Snorkles, Greek god of snorkeling (Also Greek god of scuba diving. Thanks Ratanjit.)

Spades, Greek god of gardening implements

Species, Greek god of evolution

Speckles, Greek god of high resolution interferometry

Spectacles, Greek god of vision

Spicules, Greek god of chromospheric solar activity (Solar astronomers will get this one!)

Stapes, Greek god of tiny bones (Also known as Ossicles.)

Staples, Greek god of office supplies (Also Greek god of retail office supply stores.)

Stitches, Greek god of emergency medicine (Also known as Sutures.)

Struggles, Greek god of overwhelming tasks (Thanks Wayne.)

Symphonies, Greek god of classical music

Tabernacles, Greek god of churches

Tables, Greek god of furniture (Also Greek god of organized data.) (Thanks Scarlet.) (Also Greek god of civilized dining.
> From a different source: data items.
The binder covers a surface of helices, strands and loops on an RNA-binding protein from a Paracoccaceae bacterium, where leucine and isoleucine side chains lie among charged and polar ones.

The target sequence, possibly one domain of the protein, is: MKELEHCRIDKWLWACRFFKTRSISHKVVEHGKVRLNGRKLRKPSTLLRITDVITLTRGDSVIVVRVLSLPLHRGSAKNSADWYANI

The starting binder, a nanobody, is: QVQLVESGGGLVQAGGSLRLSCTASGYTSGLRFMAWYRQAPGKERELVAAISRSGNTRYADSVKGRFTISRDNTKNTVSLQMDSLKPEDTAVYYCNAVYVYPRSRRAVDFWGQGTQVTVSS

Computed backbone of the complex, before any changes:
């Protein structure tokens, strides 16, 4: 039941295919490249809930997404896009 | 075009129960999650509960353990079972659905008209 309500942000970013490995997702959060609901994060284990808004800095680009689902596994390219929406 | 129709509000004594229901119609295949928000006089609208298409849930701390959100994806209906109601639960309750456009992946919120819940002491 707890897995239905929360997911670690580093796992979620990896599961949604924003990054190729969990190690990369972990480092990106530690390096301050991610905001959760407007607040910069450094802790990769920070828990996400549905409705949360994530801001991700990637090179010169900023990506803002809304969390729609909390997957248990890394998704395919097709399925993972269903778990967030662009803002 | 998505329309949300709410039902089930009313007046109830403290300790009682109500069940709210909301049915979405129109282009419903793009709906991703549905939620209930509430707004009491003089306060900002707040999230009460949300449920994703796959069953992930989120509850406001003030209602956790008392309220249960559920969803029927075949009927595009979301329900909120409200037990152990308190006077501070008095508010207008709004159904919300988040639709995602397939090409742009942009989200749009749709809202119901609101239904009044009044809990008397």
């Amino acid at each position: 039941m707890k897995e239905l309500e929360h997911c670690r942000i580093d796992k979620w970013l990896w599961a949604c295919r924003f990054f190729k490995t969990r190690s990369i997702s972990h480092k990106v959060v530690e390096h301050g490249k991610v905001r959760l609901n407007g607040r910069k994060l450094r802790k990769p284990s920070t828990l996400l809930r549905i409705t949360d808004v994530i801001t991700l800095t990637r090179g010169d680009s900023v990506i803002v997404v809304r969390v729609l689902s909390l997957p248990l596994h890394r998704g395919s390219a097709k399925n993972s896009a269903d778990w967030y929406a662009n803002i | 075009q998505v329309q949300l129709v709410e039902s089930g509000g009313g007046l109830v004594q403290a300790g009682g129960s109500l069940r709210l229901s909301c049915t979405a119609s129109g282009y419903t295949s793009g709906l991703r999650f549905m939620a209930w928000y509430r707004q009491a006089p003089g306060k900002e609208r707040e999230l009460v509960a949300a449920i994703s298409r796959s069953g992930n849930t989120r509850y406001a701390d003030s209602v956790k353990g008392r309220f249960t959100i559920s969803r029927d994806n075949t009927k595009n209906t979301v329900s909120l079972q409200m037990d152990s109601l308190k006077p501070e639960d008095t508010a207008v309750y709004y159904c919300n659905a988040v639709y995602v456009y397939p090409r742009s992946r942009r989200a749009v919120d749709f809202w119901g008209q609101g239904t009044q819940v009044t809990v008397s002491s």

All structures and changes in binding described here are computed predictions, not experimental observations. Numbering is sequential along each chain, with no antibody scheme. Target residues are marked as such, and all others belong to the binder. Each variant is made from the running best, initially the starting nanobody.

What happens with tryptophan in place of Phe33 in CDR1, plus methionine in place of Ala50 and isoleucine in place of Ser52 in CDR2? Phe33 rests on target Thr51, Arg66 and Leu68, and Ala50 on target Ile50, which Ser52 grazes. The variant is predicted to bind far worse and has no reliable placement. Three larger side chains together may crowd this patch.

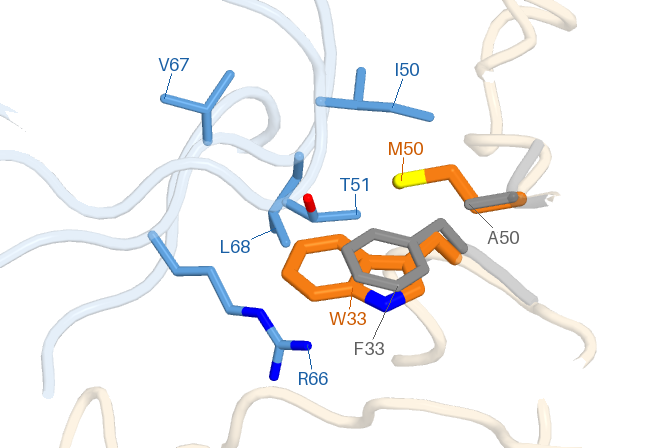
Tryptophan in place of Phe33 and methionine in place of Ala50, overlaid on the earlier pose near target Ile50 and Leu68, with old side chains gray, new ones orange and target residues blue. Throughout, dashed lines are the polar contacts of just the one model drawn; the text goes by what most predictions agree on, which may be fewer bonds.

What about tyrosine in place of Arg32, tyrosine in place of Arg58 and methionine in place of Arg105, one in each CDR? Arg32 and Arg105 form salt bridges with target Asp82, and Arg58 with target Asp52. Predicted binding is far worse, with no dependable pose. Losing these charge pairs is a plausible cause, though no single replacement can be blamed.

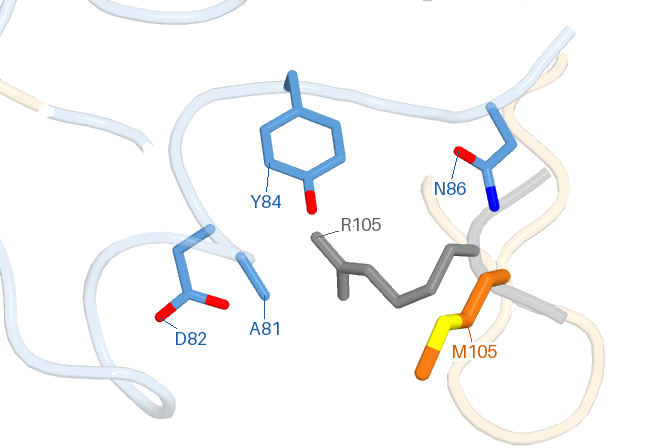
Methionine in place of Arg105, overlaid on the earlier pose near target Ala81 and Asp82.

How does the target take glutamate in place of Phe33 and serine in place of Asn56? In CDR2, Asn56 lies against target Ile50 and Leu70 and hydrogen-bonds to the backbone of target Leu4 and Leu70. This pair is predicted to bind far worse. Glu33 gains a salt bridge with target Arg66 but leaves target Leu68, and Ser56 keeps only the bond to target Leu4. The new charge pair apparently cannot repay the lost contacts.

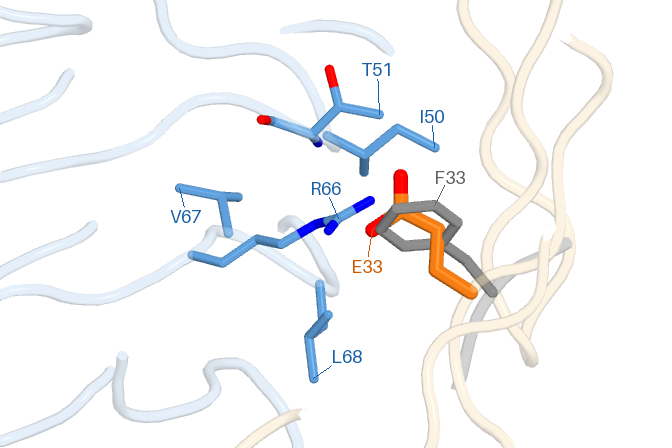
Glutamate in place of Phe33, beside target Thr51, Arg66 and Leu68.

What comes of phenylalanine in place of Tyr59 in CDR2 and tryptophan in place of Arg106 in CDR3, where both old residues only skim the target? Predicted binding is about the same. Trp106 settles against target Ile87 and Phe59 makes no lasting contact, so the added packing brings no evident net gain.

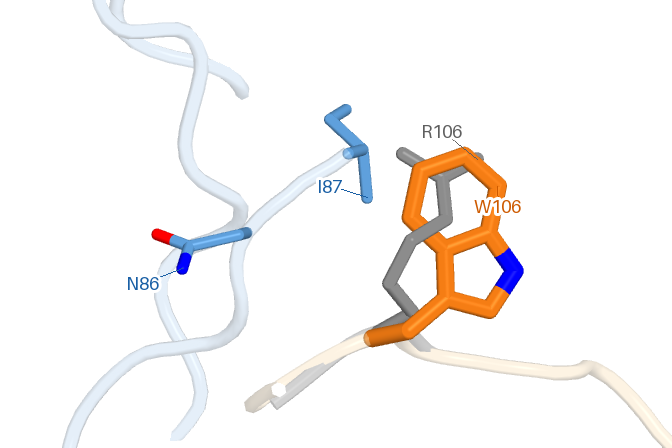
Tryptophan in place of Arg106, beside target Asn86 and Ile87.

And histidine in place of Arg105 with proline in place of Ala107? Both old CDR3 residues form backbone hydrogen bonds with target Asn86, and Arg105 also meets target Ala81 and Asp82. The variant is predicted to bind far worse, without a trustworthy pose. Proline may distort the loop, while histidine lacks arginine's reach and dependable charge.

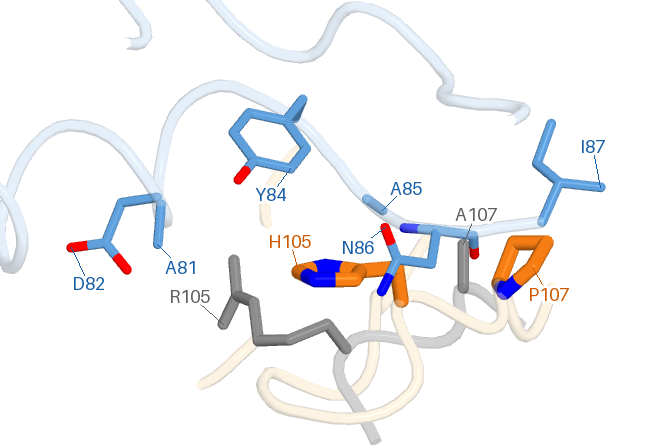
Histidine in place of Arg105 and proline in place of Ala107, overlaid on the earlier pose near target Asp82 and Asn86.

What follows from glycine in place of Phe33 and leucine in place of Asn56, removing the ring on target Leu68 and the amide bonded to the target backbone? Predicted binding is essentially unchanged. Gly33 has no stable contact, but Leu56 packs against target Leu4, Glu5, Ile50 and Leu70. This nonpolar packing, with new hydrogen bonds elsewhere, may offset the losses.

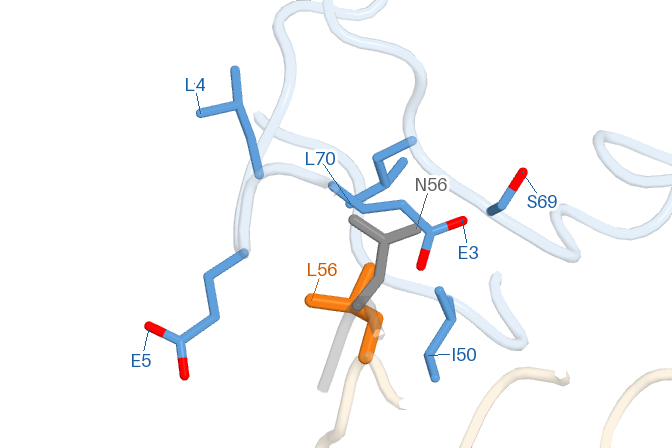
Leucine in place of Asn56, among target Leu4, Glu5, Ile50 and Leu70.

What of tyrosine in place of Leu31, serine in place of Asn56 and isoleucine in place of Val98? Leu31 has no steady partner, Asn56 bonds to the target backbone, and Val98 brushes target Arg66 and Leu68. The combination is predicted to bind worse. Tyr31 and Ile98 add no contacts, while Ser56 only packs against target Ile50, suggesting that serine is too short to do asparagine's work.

Thanks Diana.)

Taxes, Greek god of the IRS (For the Republicans in the audience.) (Thanks Scarlet.)

Telephones, Greek god of long distance communication (Thanks Scarlet.)

Telescopes, Greek god of long distance observation (Thanks Scarlet.)

Tentacles, Greek god of cephalopods (Also Greek god of octopi. Yes, I know an octopus is a cephalopod so this may be redundant.)

Testicles, Greek god of fertility

Theses, Greek god of graduate school and graduate study

Tickles, Greek god of dermal stimulation (Also Greek god of laughing torture and phalangus humorous.)

Treacles, Greek god of snake bite victims (Thanks Wayne.)

Tumbles, Greek god of gymnastics (Thanks Sara.)

Unicycles, Greek god of one-wheeled transportation

Uncles, Greek god of family

Variables, Greek god of variable stars (Thanks Scarlet.)

Vegetables, Greek god of gardening

Vehicles, Greek god of motorized transportation

Ventricles, Greek god of cardiology

Vesicles, Greek god of semen passages

Vignettes, Greek god of illustrative sketches (Thanks Scarlet.)

Waffles, Greek god of breakfast cakes (a.k.a Pancakes) (Thanks Scarlet.) (Also Greek god of breakfast. Thanks Diana.)

Wavicles, Greek god of modern physics (This one's a stretch, but I think it's valid.)

Wheaties, Greek god of champions

Yankees, Greek god of people who demean Southerners (Thanks Jessica.) (May also be known as Greek god of male masturbation...we're not sure.)

Yerkes, Greek god of observatories (May also be known as the Swedish god of masturbation…we’re not sure.)